What the task requires: Exactly reproduce the lines from the one containing "User: Binder Asn25" through the last line of the data, both ends included, leaving out pictures.

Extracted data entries
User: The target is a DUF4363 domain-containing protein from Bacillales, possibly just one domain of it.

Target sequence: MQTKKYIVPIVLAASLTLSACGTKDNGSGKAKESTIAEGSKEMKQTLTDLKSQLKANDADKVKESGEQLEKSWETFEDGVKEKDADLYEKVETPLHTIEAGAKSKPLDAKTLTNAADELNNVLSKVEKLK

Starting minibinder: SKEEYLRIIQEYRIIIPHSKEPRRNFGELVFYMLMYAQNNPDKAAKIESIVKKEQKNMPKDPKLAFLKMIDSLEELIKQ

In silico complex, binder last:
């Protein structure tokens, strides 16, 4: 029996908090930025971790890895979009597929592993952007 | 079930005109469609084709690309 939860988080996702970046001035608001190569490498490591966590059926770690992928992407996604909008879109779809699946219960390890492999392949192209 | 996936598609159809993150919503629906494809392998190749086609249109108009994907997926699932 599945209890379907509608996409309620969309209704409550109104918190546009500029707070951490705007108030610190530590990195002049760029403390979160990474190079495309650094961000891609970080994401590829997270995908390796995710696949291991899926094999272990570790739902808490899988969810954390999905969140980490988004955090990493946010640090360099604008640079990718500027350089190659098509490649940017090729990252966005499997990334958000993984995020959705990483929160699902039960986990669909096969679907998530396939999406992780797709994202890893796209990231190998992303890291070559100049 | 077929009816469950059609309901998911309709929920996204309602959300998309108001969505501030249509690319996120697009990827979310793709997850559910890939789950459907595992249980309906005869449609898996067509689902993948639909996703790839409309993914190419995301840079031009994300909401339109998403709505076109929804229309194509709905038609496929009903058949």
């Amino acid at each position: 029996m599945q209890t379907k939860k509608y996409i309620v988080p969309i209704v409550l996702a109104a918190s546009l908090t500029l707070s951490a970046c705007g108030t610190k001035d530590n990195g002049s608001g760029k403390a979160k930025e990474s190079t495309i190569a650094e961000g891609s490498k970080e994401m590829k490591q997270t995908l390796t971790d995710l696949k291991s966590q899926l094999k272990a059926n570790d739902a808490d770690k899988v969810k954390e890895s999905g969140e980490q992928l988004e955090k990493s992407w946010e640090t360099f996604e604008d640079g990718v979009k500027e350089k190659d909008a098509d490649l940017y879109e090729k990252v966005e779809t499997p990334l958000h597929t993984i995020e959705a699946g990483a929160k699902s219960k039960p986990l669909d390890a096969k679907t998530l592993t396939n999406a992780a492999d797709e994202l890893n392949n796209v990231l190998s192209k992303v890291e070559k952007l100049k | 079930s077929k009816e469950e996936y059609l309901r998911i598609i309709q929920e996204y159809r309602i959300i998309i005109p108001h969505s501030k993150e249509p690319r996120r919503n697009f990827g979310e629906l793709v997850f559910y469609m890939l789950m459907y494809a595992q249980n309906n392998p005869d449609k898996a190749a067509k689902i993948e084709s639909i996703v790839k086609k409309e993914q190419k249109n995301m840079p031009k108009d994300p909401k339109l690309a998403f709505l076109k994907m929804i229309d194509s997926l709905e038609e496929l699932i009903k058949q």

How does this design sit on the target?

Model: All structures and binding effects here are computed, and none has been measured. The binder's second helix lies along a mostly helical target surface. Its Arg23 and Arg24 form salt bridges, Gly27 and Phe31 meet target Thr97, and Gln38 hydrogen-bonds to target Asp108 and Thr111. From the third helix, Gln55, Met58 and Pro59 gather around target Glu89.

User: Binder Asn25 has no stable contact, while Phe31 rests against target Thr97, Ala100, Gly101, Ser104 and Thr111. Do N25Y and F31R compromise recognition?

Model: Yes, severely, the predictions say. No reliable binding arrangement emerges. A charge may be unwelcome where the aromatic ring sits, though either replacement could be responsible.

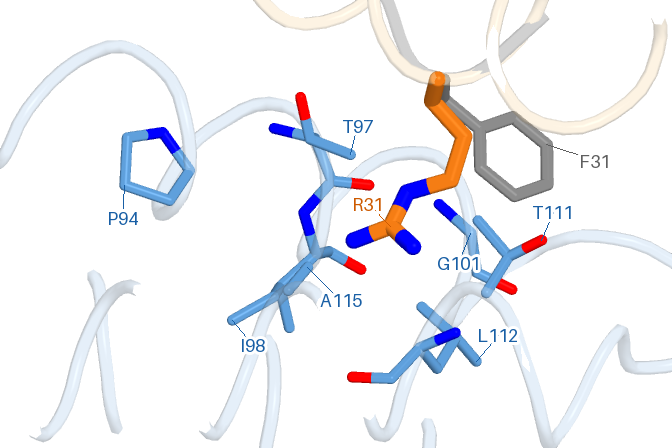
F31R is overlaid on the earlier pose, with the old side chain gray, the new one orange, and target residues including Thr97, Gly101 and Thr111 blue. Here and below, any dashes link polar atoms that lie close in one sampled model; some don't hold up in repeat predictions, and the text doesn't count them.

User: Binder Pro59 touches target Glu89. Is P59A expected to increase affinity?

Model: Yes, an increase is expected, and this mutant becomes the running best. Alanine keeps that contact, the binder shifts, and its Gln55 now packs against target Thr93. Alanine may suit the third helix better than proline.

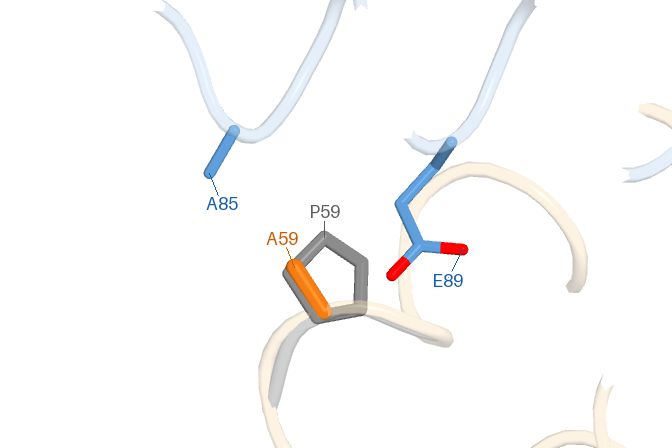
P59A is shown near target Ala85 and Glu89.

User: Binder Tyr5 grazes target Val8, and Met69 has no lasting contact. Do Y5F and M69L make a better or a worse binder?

Exercise output:
User: Binder Asn25 has no stable contact, while Phe31 rests against target Thr97, Ala100, Gly101, Ser104 and Thr111. Do N25Y and F31R compromise recognition?

Model: Yes, severely, the predictions say. No reliable binding arrangement emerges. A charge may be unwelcome where the aromatic ring sits, though either replacement could be responsible.

F31R is overlaid on the earlier pose, with the old side chain gray, the new one orange, and target residues including Thr97, Gly101 and Thr111 blue. Here and below, any dashes link polar atoms that lie close in one sampled model; some don't hold up in repeat predictions, and the text doesn't count them.

User: Binder Pro59 touches target Glu89. Is P59A expected to increase affinity?

Model: Yes, an increase is expected, and this mutant becomes the running best. Alanine keeps that contact, the binder shifts, and its Gln55 now packs against target Thr93. Alanine may suit the third helix better than proline.

P59A is shown near target Ala85 and Glu89.

User: Binder Tyr5 grazes target Val8, and Met69 has no lasting contact. Do Y5F and M69L make a better or a worse binder?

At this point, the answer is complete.